> [What you need to do]: Repeat, word for word, each of the records shown below, without their pictures.

(Data items)

↓↓↓

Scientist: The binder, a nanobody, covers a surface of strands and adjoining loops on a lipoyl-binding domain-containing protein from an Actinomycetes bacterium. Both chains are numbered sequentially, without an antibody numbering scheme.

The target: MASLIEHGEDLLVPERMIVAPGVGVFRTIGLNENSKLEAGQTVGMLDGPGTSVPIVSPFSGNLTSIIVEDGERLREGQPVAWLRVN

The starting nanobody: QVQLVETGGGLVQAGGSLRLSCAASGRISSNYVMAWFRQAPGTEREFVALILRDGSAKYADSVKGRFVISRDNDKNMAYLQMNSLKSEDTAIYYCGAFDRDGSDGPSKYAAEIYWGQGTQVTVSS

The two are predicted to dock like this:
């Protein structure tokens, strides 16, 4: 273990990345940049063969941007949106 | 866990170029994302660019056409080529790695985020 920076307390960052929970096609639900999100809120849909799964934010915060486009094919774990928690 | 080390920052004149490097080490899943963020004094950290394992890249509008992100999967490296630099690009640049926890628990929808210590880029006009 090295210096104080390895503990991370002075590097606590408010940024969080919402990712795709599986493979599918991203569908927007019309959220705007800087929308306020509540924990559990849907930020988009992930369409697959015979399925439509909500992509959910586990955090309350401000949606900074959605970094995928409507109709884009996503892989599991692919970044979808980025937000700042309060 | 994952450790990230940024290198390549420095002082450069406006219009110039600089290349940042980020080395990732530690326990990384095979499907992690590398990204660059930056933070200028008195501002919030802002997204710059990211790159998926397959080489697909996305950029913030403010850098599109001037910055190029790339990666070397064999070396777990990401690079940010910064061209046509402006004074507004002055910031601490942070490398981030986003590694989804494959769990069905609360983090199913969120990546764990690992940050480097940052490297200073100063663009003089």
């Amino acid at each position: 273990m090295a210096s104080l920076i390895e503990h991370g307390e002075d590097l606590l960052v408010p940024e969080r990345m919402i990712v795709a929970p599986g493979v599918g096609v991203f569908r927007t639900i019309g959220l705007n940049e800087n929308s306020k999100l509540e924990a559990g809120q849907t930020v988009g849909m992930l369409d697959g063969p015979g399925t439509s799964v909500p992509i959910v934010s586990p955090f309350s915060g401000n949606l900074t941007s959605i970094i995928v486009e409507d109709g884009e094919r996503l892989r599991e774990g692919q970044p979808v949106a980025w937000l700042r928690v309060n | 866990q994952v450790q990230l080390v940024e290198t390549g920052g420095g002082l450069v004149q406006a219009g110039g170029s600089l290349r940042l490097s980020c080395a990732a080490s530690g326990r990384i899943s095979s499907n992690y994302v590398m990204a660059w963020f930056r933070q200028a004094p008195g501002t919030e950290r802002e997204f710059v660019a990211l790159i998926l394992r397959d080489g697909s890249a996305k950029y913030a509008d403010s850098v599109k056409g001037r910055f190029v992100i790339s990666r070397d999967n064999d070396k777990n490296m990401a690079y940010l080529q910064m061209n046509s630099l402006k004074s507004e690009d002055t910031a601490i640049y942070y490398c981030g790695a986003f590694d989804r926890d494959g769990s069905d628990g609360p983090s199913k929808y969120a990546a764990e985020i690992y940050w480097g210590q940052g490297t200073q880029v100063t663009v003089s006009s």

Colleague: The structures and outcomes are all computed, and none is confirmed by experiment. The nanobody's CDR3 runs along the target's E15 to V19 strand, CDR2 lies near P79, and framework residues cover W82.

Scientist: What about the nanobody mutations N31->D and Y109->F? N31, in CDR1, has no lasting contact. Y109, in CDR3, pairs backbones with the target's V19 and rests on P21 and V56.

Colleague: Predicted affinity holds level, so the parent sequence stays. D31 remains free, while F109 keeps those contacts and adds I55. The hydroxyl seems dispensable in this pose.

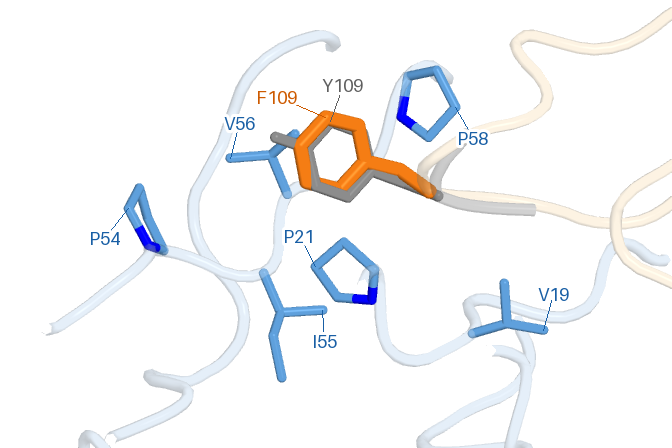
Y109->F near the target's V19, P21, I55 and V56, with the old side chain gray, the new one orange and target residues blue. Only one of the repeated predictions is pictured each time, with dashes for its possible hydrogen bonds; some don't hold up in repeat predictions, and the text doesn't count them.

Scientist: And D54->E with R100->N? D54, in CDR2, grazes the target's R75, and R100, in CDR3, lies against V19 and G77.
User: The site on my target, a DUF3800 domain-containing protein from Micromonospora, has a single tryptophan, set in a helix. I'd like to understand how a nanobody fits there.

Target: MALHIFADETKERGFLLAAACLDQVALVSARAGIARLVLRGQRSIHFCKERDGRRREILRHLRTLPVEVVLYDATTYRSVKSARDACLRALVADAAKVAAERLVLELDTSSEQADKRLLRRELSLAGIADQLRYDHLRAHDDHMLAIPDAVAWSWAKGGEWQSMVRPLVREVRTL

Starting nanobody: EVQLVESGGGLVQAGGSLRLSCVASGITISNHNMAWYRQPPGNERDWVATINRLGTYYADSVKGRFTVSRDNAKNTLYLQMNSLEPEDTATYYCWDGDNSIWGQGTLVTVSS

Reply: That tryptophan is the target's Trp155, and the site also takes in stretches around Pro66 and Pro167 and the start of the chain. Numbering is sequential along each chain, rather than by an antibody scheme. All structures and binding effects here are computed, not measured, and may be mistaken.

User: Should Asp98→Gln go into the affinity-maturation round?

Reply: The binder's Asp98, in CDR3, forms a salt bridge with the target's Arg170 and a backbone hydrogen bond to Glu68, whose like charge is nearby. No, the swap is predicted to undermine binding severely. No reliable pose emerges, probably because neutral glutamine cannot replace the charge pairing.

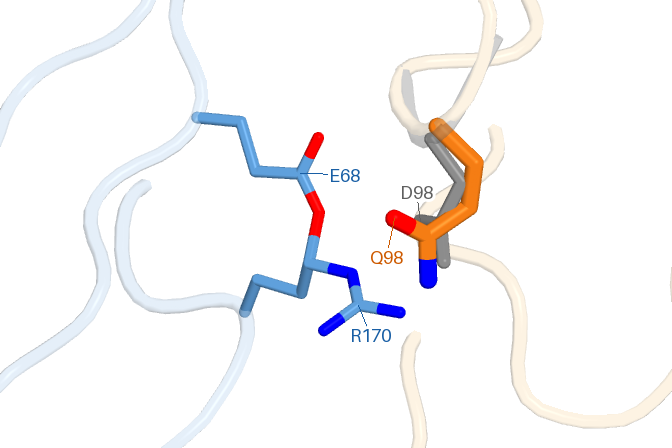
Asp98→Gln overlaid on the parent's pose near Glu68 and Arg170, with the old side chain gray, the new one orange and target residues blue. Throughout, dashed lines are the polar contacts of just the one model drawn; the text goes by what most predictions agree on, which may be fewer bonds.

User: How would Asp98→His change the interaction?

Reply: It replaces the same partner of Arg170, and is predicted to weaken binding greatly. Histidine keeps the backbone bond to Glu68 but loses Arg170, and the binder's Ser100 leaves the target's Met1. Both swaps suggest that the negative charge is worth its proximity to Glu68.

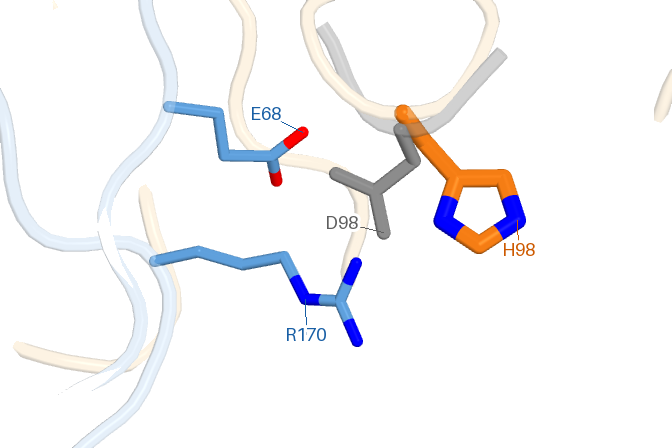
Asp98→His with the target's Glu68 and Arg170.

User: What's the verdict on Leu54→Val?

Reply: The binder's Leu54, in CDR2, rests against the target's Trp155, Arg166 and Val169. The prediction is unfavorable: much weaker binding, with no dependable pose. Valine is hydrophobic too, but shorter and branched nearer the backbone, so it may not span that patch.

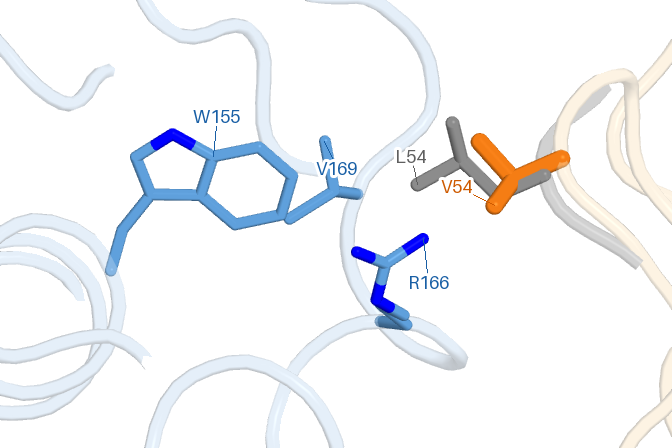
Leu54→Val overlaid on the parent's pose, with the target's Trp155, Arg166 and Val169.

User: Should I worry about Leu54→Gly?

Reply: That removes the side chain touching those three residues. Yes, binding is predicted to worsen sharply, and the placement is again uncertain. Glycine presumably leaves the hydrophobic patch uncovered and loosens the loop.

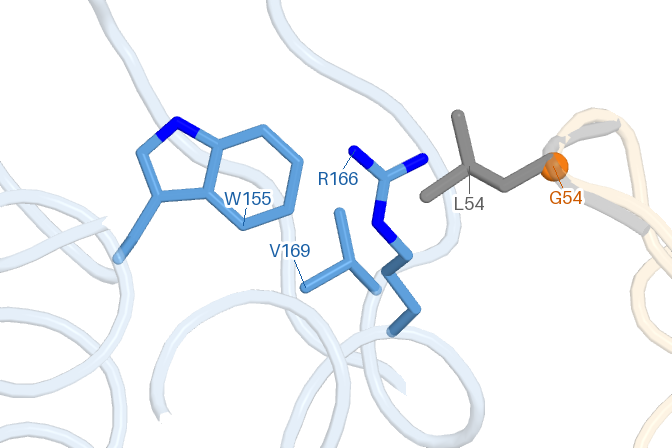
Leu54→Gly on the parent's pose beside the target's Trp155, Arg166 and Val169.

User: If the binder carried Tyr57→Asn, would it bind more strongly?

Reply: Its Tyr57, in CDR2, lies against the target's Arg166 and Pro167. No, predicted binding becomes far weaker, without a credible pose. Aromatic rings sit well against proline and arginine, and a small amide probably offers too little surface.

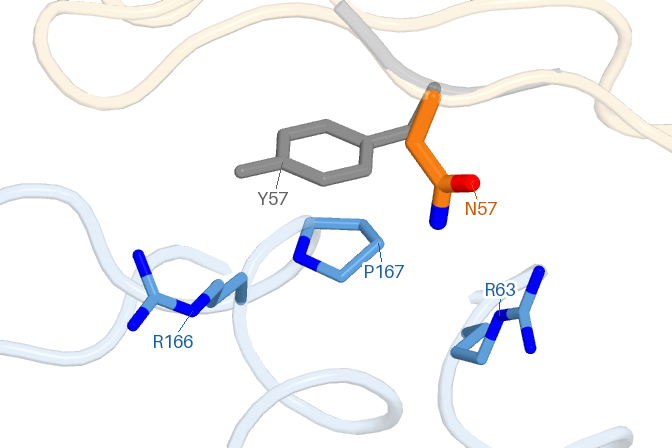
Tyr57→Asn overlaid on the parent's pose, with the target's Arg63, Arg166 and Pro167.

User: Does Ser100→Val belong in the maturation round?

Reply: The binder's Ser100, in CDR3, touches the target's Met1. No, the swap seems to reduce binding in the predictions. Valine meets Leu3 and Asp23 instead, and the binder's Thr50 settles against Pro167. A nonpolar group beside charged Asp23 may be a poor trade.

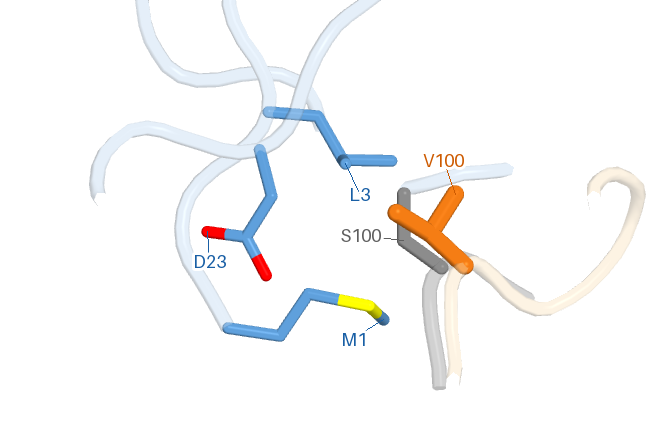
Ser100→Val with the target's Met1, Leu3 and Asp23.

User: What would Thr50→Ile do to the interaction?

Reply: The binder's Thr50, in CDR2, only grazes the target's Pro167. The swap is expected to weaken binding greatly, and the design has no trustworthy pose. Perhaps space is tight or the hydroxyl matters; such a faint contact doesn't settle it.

↑↑↑

> [Written solution]:
Scientist: The binder, a nanobody, covers a surface of strands and adjoining loops on a lipoyl-binding domain-containing protein from an Actinomycetes bacterium. Both chains are numbered sequentially, without an antibody numbering scheme.

The target: MASLIEHGEDLLVPERMIVAPGVGVFRTIGLNENSKLEAGQTVGMLDGPGTSVPIVSPFSGNLTSIIVEDGERLREGQPVAWLRVN

The starting nanobody: QVQLVETGGGLVQAGGSLRLSCAASGRISSNYVMAWFRQAPGTEREFVALILRDGSAKYADSVKGRFVISRDNDKNMAYLQMNSLKSEDTAIYYCGAFDRDGSDGPSKYAAEIYWGQGTQVTVSS

The two are predicted to dock like this:
């Protein structure tokens, strides 16, 4: 273990990345940049063969941007949106 | 866990170029994302660019056409080529790695985020 920076307390960052929970096609639900999100809120849909799964934010915060486009094919774990928690 | 080390920052004149490097080490899943963020004094950290394992890249509008992100999967490296630099690009640049926890628990929808210590880029006009 090295210096104080390895503990991370002075590097606590408010940024969080919402990712795709599986493979599918991203569908927007019309959220705007800087929308306020509540924990559990849907930020988009992930369409697959015979399925439509909500992509959910586990955090309350401000949606900074959605970094995928409507109709884009996503892989599991692919970044979808980025937000700042309060 | 994952450790990230940024290198390549420095002082450069406006219009110039600089290349940042980020080395990732530690326990990384095979499907992690590398990204660059930056933070200028008195501002919030802002997204710059990211790159998926397959080489697909996305950029913030403010850098599109001037910055190029790339990666070397064999070396777990990401690079940010910064061209046509402006004074507004002055910031601490942070490398981030986003590694989804494959769990069905609360983090199913969120990546764990690992940050480097940052490297200073100063663009003089």
């Amino acid at each position: 273990m090295a210096s104080l920076i390895e503990h991370g307390e002075d590097l606590l960052v408010p940024e969080r990345m919402i990712v795709a929970p599986g493979v599918g096609v991203f569908r927007t639900i019309g959220l705007n940049e800087n929308s306020k999100l509540e924990a559990g809120q849907t930020v988009g849909m992930l369409d697959g063969p015979g399925t439509s799964v909500p992509i959910v934010s586990p955090f309350s915060g401000n949606l900074t941007s959605i970094i995928v486009e409507d109709g884009e094919r996503l892989r599991e774990g692919q970044p979808v949106a980025w937000l700042r928690v309060n | 866990q994952v450790q990230l080390v940024e290198t390549g920052g420095g002082l450069v004149q406006a219009g110039g170029s600089l290349r940042l490097s980020c080395a990732a080490s530690g326990r990384i899943s095979s499907n992690y994302v590398m990204a660059w963020f930056r933070q200028a004094p008195g501002t919030e950290r802002e997204f710059v660019a990211l790159i998926l394992r397959d080489g697909s890249a996305k950029y913030a509008d403010s850098v599109k056409g001037r910055f190029v992100i790339s990666r070397d999967n064999d070396k777990n490296m990401a690079y940010l080529q910064m061209n046509s630099l402006k004074s507004e690009d002055t910031a601490i640049y942070y490398c981030g790695a986003f590694d989804r926890d494959g769990s069905d628990g609360p983090s199913k929808y969120a990546a764990e985020i690992y940050w480097g210590q940052g490297t200073q880029v100063t663009v003089s006009s």

Colleague: The structures and outcomes are all computed, and none is confirmed by experiment. The nanobody's CDR3 runs along the target's E15 to V19 strand, CDR2 lies near P79, and framework residues cover W82.

Scientist: What about the nanobody mutations N31->D and Y109->F? N31, in CDR1, has no lasting contact. Y109, in CDR3, pairs backbones with the target's V19 and rests on P21 and V56.

Colleague: Predicted affinity holds level, so the parent sequence stays. D31 remains free, while F109 keeps those contacts and adds I55. The hydroxyl seems dispensable in this pose.

Y109->F near the target's V19, P21, I55 and V56, with the old side chain gray, the new one orange and target residues blue. Only one of the repeated predictions is pictured each time, with dashes for its possible hydrogen bonds; some don't hold up in repeat predictions, and the text doesn't count them.

Scientist: And D54->E with R100->N? D54, in CDR2, grazes the target's R75, and R100, in CDR3, lies against V19 and G77.
User: The site on my target, a DUF3800 domain-containing protein from Micromonospora, has a single tryptophan, set in a helix. I'd like to understand how a nanobody fits there.

Target: MALHIFADETKERGFLLAAACLDQVALVSARAGIARLVLRGQRSIHFCKERDGRRREILRHLRTLPVEVVLYDATTYRSVKSARDACLRALVADAAKVAAERLVLELDTSSEQADKRLLRRELSLAGIADQLRYDHLRAHDDHMLAIPDAVAWSWAKGGEWQSMVRPLVREVRTL

Starting nanobody: EVQLVESGGGLVQAGGSLRLSCVASGITISNHNMAWYRQPPGNERDWVATINRLGTYYADSVKGRFTVSRDNAKNTLYLQMNSLEPEDTATYYCWDGDNSIWGQGTLVTVSS

Reply: That tryptophan is the target's Trp155, and the site also takes in stretches around Pro66 and Pro167 and the start of the chain. Numbering is sequential along each chain, rather than by an antibody scheme. All structures and binding effects here are computed, not measured, and may be mistaken.

User: Should Asp98→Gln go into the affinity-maturation round?

Reply: The binder's Asp98, in CDR3, forms a salt bridge with the target's Arg170 and a backbone hydrogen bond to Glu68, whose like charge is nearby. No, the swap is predicted to undermine binding severely. No reliable pose emerges, probably because neutral glutamine cannot replace the charge pairing.

Asp98→Gln overlaid on the parent's pose near Glu68 and Arg170, with the old side chain gray, the new one orange and target residues blue. Throughout, dashed lines are the polar contacts of just the one model drawn; the text goes by what most predictions agree on, which may be fewer bonds.

User: How would Asp98→His change the interaction?

Reply: It replaces the same partner of Arg170, and is predicted to weaken binding greatly. Histidine keeps the backbone bond to Glu68 but loses Arg170, and the binder's Ser100 leaves the target's Met1. Both swaps suggest that the negative charge is worth its proximity to Glu68.

Asp98→His with the target's Glu68 and Arg170.

User: What's the verdict on Leu54→Val?

Reply: The binder's Leu54, in CDR2, rests against the target's Trp155, Arg166 and Val169. The prediction is unfavorable: much weaker binding, with no dependable pose. Valine is hydrophobic too, but shorter and branched nearer the backbone, so it may not span that patch.

Leu54→Val overlaid on the parent's pose, with the target's Trp155, Arg166 and Val169.

User: Should I worry about Leu54→Gly?

Reply: That removes the side chain touching those three residues. Yes, binding is predicted to worsen sharply, and the placement is again uncertain. Glycine presumably leaves the hydrophobic patch uncovered and loosens the loop.

Leu54→Gly on the parent's pose beside the target's Trp155, Arg166 and Val169.

User: If the binder carried Tyr57→Asn, would it bind more strongly?

Reply: Its Tyr57, in CDR2, lies against the target's Arg166 and Pro167. No, predicted binding becomes far weaker, without a credible pose. Aromatic rings sit well against proline and arginine, and a small amide probably offers too little surface.

Tyr57→Asn overlaid on the parent's pose, with the target's Arg63, Arg166 and Pro167.

User: Does Ser100→Val belong in the maturation round?

Reply: The binder's Ser100, in CDR3, touches the target's Met1. No, the swap seems to reduce binding in the predictions. Valine meets Leu3 and Asp23 instead, and the binder's Thr50 settles against Pro167. A nonpolar group beside charged Asp23 may be a poor trade.

Ser100→Val with the target's Met1, Leu3 and Asp23.

User: What would Thr50→Ile do to the interaction?

Reply: The binder's Thr50, in CDR2, only grazes the target's Pro167. The swap is expected to weaken binding greatly, and the design has no trustworthy pose. Perhaps space is tight or the hydroxyl matters; such a faint contact doesn't settle it.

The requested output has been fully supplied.